Task item. Exactly the lines below from the one with "Co-folded model of" up to and including the one with "16, 4: 897992980033939303289809883990290497990931937890" make up the answer, with nothing else added.

Records from a collection:
'''

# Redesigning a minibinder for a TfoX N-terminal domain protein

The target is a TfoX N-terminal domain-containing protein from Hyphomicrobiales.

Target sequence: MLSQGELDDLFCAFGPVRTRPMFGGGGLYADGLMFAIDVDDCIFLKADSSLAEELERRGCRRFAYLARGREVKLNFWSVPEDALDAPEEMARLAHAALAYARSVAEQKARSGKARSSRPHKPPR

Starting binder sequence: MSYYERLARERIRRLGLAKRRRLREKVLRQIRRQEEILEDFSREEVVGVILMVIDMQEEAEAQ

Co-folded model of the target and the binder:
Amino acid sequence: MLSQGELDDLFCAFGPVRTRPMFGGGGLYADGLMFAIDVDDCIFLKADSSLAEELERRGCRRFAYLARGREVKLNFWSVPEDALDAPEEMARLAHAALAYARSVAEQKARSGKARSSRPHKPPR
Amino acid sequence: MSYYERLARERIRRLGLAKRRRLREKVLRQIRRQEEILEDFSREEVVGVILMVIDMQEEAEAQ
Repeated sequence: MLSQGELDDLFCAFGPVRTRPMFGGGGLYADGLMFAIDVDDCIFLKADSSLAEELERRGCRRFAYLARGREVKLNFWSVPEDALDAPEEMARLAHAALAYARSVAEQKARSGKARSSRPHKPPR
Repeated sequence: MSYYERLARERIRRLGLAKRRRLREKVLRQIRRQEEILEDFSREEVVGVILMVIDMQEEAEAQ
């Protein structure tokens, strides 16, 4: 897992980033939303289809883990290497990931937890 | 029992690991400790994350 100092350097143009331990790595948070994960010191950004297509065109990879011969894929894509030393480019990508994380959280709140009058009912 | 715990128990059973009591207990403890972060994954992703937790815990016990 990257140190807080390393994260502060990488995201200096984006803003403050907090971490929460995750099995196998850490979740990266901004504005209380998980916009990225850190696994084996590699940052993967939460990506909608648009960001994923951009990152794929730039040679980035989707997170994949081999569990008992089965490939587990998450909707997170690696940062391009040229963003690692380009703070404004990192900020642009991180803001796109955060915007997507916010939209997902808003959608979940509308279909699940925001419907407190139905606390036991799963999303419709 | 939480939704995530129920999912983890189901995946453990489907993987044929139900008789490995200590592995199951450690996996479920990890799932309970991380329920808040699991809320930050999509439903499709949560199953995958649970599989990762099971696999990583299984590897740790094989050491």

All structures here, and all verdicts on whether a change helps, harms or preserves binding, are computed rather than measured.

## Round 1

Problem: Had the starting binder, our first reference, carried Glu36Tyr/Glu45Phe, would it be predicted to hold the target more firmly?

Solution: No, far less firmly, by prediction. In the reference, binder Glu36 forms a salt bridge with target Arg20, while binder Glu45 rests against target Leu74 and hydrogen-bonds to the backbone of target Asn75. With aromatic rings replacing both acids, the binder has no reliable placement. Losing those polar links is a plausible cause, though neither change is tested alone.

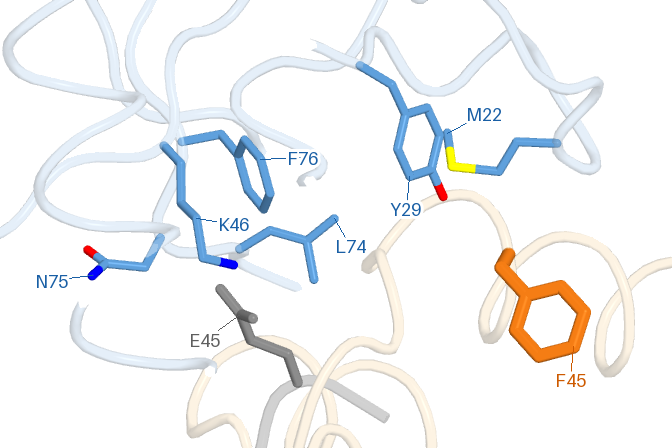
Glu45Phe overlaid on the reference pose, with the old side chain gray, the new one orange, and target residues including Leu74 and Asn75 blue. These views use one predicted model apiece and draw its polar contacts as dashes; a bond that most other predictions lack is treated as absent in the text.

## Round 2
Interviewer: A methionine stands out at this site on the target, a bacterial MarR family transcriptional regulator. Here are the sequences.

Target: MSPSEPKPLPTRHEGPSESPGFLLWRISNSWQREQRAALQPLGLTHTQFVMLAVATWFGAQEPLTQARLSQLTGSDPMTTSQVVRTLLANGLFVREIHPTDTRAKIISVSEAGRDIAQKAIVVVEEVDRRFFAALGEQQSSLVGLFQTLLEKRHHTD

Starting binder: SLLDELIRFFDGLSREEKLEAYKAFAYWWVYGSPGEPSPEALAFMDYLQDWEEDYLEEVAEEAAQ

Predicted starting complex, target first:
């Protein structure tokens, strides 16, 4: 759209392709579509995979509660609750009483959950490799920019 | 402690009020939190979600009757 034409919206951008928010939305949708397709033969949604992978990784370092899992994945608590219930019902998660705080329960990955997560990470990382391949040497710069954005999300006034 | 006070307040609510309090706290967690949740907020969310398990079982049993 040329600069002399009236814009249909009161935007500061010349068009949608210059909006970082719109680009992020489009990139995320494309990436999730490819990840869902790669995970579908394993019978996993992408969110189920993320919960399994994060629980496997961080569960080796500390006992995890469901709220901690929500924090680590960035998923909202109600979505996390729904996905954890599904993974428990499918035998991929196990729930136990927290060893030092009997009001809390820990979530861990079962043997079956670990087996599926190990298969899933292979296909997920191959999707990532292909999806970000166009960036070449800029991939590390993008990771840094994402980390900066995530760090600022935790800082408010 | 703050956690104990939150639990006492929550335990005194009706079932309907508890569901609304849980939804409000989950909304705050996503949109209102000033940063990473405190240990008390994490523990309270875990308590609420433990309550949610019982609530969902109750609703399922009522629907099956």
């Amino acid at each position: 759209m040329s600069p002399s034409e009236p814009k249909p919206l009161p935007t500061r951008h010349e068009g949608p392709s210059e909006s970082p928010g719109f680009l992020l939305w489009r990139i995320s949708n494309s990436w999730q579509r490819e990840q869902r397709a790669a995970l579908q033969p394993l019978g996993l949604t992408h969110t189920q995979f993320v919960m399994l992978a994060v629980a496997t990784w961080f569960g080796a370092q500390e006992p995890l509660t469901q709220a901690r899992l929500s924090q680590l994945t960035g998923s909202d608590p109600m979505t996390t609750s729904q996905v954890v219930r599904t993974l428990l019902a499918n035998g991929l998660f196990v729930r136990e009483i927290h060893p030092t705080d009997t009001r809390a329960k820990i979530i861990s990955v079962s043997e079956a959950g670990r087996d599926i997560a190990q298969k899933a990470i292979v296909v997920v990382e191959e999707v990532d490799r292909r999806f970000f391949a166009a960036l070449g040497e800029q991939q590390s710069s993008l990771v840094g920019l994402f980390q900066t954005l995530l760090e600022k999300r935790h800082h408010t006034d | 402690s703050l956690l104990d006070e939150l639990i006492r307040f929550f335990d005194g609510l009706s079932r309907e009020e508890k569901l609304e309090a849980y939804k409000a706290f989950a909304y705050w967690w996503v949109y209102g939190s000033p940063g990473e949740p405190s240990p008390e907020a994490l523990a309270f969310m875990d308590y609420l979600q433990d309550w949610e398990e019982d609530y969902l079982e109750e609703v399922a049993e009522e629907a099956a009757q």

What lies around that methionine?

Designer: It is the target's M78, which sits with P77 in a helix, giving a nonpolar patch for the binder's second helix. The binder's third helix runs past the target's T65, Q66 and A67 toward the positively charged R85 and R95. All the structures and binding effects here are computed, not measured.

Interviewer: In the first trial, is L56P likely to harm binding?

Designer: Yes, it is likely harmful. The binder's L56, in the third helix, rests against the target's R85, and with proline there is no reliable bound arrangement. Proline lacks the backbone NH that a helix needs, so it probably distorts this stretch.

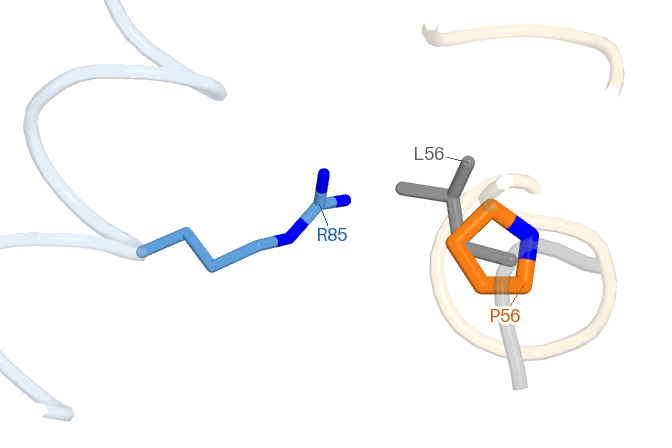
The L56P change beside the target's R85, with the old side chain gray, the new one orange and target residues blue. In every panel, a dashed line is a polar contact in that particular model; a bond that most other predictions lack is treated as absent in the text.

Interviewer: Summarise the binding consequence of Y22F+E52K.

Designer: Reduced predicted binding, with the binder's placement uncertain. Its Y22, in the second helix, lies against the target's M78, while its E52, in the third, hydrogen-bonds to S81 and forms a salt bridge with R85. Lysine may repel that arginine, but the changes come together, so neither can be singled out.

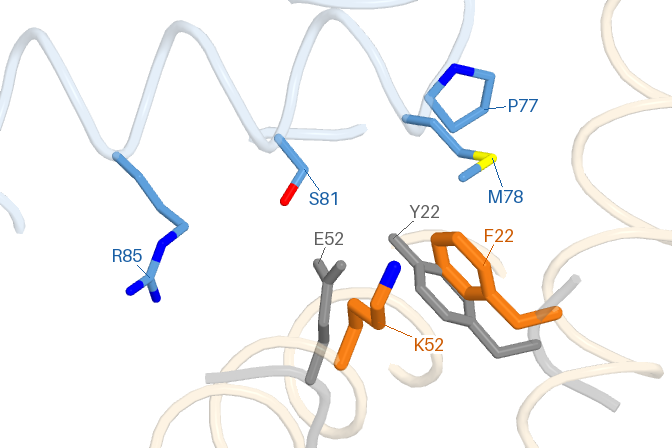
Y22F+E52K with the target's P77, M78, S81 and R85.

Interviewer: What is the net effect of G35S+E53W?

'''
'''

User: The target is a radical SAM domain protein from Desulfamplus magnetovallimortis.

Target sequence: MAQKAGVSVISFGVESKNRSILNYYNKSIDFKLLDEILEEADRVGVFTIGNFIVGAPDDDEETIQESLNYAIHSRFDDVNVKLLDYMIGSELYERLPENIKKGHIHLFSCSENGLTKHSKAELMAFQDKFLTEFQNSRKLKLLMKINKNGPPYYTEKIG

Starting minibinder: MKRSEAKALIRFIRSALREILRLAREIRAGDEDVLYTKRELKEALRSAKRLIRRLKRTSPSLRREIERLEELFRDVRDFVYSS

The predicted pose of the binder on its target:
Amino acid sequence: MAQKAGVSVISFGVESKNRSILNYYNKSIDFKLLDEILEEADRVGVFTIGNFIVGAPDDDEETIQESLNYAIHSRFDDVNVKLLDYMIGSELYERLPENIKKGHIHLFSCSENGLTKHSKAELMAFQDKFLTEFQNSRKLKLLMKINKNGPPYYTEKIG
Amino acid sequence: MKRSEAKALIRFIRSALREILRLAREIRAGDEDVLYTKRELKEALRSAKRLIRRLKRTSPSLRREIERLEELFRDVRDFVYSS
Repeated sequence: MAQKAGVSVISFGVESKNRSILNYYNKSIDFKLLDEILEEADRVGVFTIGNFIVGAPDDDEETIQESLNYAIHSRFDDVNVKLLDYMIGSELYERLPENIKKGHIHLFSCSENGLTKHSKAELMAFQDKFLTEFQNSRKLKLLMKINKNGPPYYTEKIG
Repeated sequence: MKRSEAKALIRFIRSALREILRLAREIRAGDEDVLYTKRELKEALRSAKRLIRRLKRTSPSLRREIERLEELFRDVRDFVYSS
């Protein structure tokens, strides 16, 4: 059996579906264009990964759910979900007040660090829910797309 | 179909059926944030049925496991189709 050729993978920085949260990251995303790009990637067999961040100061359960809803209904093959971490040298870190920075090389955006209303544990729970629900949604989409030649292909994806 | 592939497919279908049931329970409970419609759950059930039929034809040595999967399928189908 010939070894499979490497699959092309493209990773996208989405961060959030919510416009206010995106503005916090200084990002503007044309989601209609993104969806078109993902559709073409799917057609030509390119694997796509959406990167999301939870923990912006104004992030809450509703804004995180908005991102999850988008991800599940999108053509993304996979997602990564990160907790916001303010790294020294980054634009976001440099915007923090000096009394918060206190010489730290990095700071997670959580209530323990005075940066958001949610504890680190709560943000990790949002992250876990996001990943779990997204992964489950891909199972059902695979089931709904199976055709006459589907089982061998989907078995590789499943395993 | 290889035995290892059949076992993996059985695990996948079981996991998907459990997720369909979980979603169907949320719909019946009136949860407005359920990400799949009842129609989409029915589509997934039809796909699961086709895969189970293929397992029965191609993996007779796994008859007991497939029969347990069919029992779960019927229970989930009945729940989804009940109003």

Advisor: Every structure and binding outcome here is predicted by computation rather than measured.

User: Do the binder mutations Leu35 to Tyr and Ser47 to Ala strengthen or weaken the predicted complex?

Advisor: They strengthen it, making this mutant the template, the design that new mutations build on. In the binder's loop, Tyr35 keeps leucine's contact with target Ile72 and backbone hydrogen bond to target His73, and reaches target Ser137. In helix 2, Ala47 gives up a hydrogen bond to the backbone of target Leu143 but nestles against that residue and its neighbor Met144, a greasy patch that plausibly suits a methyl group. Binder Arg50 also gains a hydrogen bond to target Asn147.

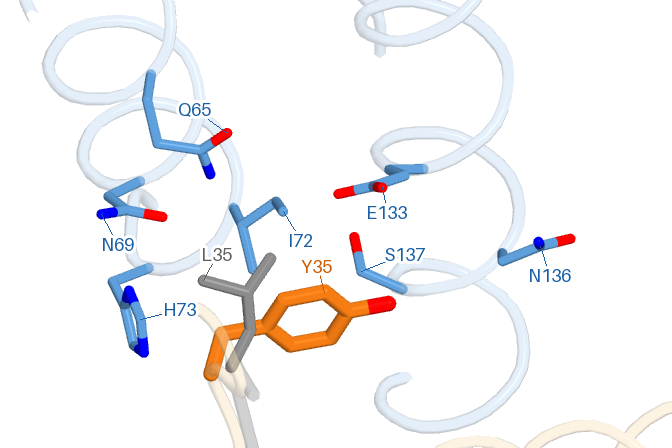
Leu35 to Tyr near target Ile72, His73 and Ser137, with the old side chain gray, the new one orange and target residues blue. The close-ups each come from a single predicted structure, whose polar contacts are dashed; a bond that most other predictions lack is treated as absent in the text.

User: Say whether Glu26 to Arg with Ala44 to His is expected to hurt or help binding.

'''

Completed exercise.
Co-folded model of the target and the binder:
Amino acid sequence: MLSQGELDDLFCAFGPVRTRPMFGGGGLYADGLMFAIDVDDCIFLKADSSLAEELERRGCRRFAYLARGREVKLNFWSVPEDALDAPEEMARLAHAALAYARSVAEQKARSGKARSSRPHKPPR
Amino acid sequence: MSYYERLARERIRRLGLAKRRRLREKVLRQIRRQEEILEDFSREEVVGVILMVIDMQEEAEAQ
Repeated sequence: MLSQGELDDLFCAFGPVRTRPMFGGGGLYADGLMFAIDVDDCIFLKADSSLAEELERRGCRRFAYLARGREVKLNFWSVPEDALDAPEEMARLAHAALAYARSVAEQKARSGKARSSRPHKPPR
Repeated sequence: MSYYERLARERIRRLGLAKRRRLREKVLRQIRRQEEILEDFSREEVVGVILMVIDMQEEAEAQ
């Protein structure tokens, strides 16, 4: 897992980033939303289809883990290497990931937890 | 029992690991400790994350 100092350097143009331990790595948070994960010191950004297509065109990879011969894929894509030393480019990508994380959280709140009058009912 | 715990128990059973009591207990403890972060994954992703937790815990016990 990257140190807080390393994260502060990488995201200096984006803003403050907090971490929460995750099995196998850490979740990266901004504005209380998980916009990225850190696994084996590699940052993967939460990506909608648009960001994923951009990152794929730039040679980035989707997170994949081999569990008992089965490939587990998450909707997170690696940062391009040229963003690692380009703070404004990192900020642009991180803001796109955060915007997507916010939209997902808003959608979940509308279909699940925001419907407190139905606390036991799963999303419709 | 939480939704995530129920999912983890189901995946453990489907993987044929139900008789490995200590592995199951450690996996479920990890799932309970991380329920808040699991809320930050999509439903499709949560199953995958649970599989990762099971696999990583299984590897740790094989050491």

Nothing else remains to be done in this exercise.